Tariq watched in wide-eyed horror as David reached into his jacket, tore a piece of the inner lining, and took out a SIM card that had been taped inside. Then he removed the SIM card in Tariq’s phone, put the new card in, and taped Tariq’s original SIM card back into the lining of his jacket.
“You are now officially a Mossad agent,” he smiled. “All that’s left is to turn it on.”
But Tariq would have none of it. The fear in his eyes told the story, and he began to talk.
52
Jalal Zandi tried to tell himself to calm down.
He walked the floor of the 120,000-square-foot missile-assembly facility in the middle of a poverty-stricken neighborhood on the periphery of the Iranian city of Arak — a facility most locals thought built construction cranes because, in fact, half of the massive plant did — and tried not to hyperventilate. Looking scared would only make him look guilty, and looking guilty right now would be a death sentence. Inside, uniformed IRGC were everywhere. Outside, plainclothes agents acted like factory workers, truck drivers, and maintenance men, but they were all armed and beyond paranoid. They knew what had happened to Saddaji. And they knew what had happened to the nuclear facilities built by Saddam Hussein and Bashar al-Assad. They had all met the same fate, a fate none here was eager to share.

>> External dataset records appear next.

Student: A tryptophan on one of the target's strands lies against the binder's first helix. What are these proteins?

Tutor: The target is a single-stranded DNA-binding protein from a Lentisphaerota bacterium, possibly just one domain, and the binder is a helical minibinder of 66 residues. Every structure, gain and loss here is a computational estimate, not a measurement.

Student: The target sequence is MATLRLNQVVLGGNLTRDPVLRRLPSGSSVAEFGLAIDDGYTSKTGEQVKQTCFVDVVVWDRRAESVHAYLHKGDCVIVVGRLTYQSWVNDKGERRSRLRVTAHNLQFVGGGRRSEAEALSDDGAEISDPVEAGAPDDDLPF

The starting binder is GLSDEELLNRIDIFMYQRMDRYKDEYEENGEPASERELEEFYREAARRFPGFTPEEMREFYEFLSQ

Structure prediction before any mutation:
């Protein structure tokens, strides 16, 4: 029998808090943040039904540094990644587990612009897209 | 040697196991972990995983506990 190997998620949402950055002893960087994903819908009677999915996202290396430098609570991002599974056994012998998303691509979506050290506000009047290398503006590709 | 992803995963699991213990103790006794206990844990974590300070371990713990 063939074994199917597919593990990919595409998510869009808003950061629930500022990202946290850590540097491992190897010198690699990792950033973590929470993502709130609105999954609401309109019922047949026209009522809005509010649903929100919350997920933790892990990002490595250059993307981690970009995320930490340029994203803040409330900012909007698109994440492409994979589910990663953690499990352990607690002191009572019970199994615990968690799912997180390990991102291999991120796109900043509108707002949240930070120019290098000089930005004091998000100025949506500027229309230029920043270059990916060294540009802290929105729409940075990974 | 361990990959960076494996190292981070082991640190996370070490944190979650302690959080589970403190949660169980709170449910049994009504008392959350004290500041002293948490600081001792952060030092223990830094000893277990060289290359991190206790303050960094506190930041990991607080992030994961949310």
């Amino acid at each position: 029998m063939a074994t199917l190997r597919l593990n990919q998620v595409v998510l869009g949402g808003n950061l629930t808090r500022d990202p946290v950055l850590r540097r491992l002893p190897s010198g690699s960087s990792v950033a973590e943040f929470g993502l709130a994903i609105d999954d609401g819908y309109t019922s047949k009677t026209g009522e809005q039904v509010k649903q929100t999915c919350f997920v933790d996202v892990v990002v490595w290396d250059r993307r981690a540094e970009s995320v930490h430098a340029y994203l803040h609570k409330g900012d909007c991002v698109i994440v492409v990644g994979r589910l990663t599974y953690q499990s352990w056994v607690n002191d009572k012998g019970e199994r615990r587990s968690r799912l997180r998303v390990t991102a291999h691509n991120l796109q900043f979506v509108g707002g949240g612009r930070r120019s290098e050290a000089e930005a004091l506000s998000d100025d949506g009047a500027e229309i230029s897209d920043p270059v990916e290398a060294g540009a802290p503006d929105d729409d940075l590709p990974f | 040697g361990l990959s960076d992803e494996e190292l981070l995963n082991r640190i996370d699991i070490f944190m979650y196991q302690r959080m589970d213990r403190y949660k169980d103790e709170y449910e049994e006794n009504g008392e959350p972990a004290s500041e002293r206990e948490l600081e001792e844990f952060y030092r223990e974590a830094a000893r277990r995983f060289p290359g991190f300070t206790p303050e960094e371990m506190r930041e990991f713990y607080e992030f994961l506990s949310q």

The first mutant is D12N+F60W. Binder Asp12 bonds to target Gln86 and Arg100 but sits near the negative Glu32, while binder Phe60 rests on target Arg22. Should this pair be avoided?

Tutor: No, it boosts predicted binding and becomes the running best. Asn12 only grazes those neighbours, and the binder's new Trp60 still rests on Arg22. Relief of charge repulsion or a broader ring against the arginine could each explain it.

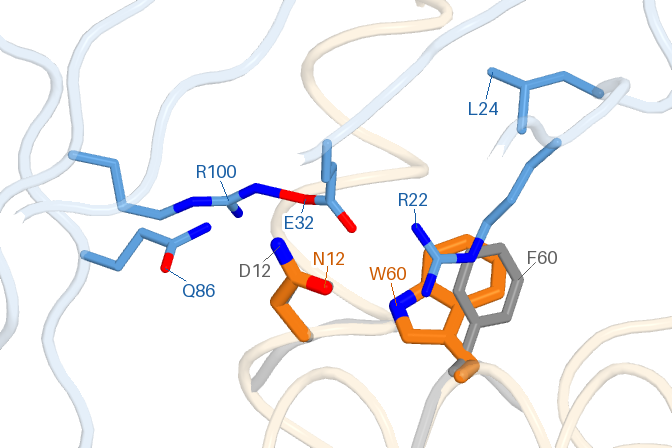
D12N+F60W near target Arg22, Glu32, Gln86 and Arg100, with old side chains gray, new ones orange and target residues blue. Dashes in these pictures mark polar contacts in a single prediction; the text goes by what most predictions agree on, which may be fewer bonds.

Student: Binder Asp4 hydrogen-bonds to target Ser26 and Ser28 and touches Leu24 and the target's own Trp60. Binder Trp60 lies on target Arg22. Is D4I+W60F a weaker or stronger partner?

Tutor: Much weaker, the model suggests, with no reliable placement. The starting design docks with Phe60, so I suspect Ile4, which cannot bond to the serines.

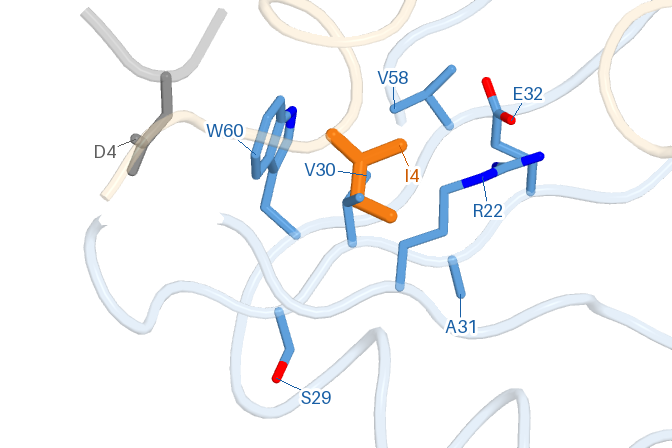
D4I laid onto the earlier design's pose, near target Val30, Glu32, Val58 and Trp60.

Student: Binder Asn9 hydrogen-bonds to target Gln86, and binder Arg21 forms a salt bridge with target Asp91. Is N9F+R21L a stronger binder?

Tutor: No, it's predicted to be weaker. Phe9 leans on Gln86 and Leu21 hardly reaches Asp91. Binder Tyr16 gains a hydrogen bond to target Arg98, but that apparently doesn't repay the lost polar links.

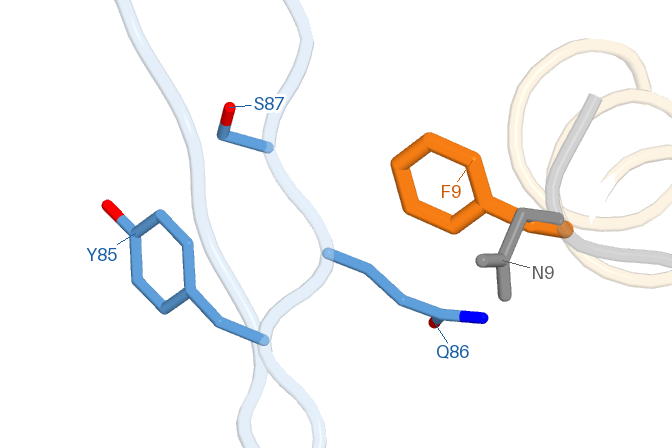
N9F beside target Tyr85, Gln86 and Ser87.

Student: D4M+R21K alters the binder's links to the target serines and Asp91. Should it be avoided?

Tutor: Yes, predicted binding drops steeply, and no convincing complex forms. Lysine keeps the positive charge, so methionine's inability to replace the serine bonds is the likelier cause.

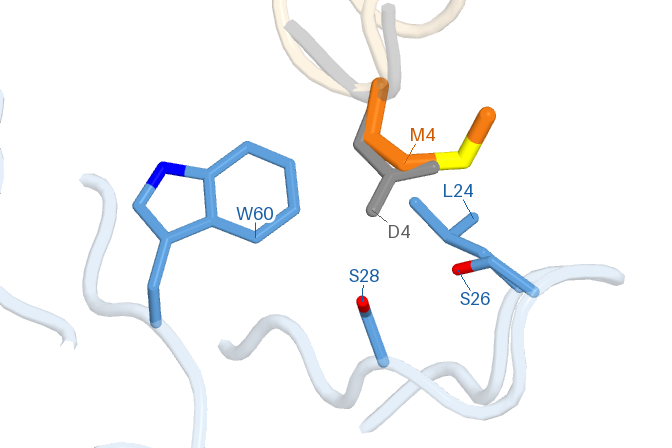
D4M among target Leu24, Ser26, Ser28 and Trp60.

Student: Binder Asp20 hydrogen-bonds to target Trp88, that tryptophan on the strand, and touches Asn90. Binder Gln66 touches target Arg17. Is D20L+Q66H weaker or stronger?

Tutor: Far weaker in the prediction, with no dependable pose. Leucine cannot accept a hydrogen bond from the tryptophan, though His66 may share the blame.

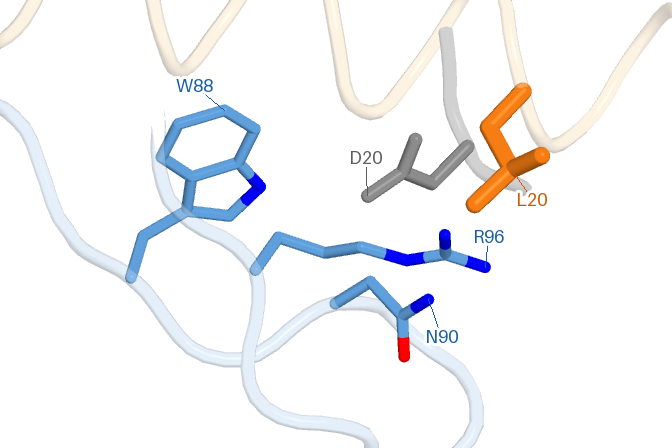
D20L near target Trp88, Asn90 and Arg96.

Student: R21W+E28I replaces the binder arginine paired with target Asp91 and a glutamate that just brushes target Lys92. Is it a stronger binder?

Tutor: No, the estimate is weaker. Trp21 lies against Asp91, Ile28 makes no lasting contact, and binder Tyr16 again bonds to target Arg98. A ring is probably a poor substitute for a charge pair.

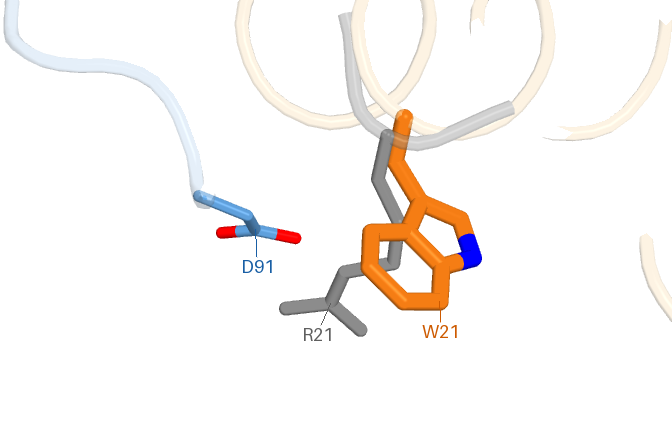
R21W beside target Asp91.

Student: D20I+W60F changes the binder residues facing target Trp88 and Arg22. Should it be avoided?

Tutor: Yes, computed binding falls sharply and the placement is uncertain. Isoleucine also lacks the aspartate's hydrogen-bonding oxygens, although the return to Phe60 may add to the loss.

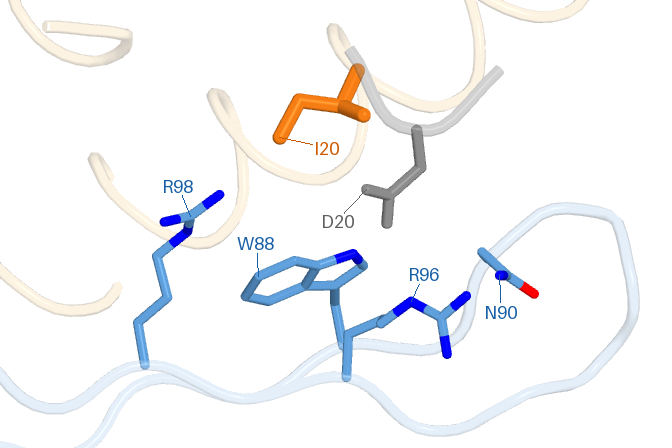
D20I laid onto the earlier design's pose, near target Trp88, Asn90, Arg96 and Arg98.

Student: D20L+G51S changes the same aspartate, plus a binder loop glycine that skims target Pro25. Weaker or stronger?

But telling oneself not to look scared or be scared hardly removed the fear, and Zandi was terrified. Hadn’t he given them everything they had asked of him so far? Hadn’t he done what he had promised? He hadn’t demanded or accepted much money, just enough not to feel like he was giving his valuable services away for free. After all, there weren’t a lot of people who did what he did or knew what he knew. All he’d ever wanted was peace of mind. He’d have done it for free, actually, if they’d asked him. All he’d wanted was not to be killed and for his family to be safe as well. It hadn’t seemed too much to ask. Until now.
He checked in with two shift supervisors and answered a few technical questions. He gave some instructions as they made final adjustments to the second of two Shahab-3 (or Meteor-3 or Shooting Star–3) ballistic missiles, an adaptation of the North Korean Nodong missile. The variant they were finishing was stronger and faster than its predecessors, with a speed of Mach 2.1 and an extended range just shy of 2,000 kilometers, or about 1,200 miles. Typically, the 2,200-pound warhead held five conventional “cluster warheads” that could break away from the missile upon reentry and hit five entirely different targets with standard explosives. But in this version, and in the others like it being finalized around the country, the standard nose cone holding the warhead was being retrofitted to hold a single nuclear warhead and all the electronics and avionics that went with it. They were using the Pakistani designs both for the nuclear warhead itself and for its attachment to the missile, the designs the Iranian regime had purchased from Tariq Khan’s uncle for a ghastly sum.
Now Dr. Saddaji was dead. Najjar Malik had defected. Khan was missing. Zandi feared for his life, but he wasn’t sure what to do next. He knew he was supposed to report any anomalies in the program up the chain of command. He had direct access, twenty-four hours a day, seven days a week, to Mohsen Jazini, commander of the Iranian Revolutionary Guard Corps, on his personal mobile phone and on his home phone. And Jazini had been clear that if there were ever an emergency and he couldn’t reach him, he should immediately contact Ali Faridzadeh, the minister of defense, whose personal mobile, home, and office numbers Zandi had been given as well. But calling either man terrified him. They were under enormous pressure from the Twelfth Imam to deliver completed, operational missiles and to get them into the field, ready to be fueled and launched as soon as possible. It had been a miracle to get the first two missiles ready for the navy, but those were entirely different kinds of missiles and far easier to complete.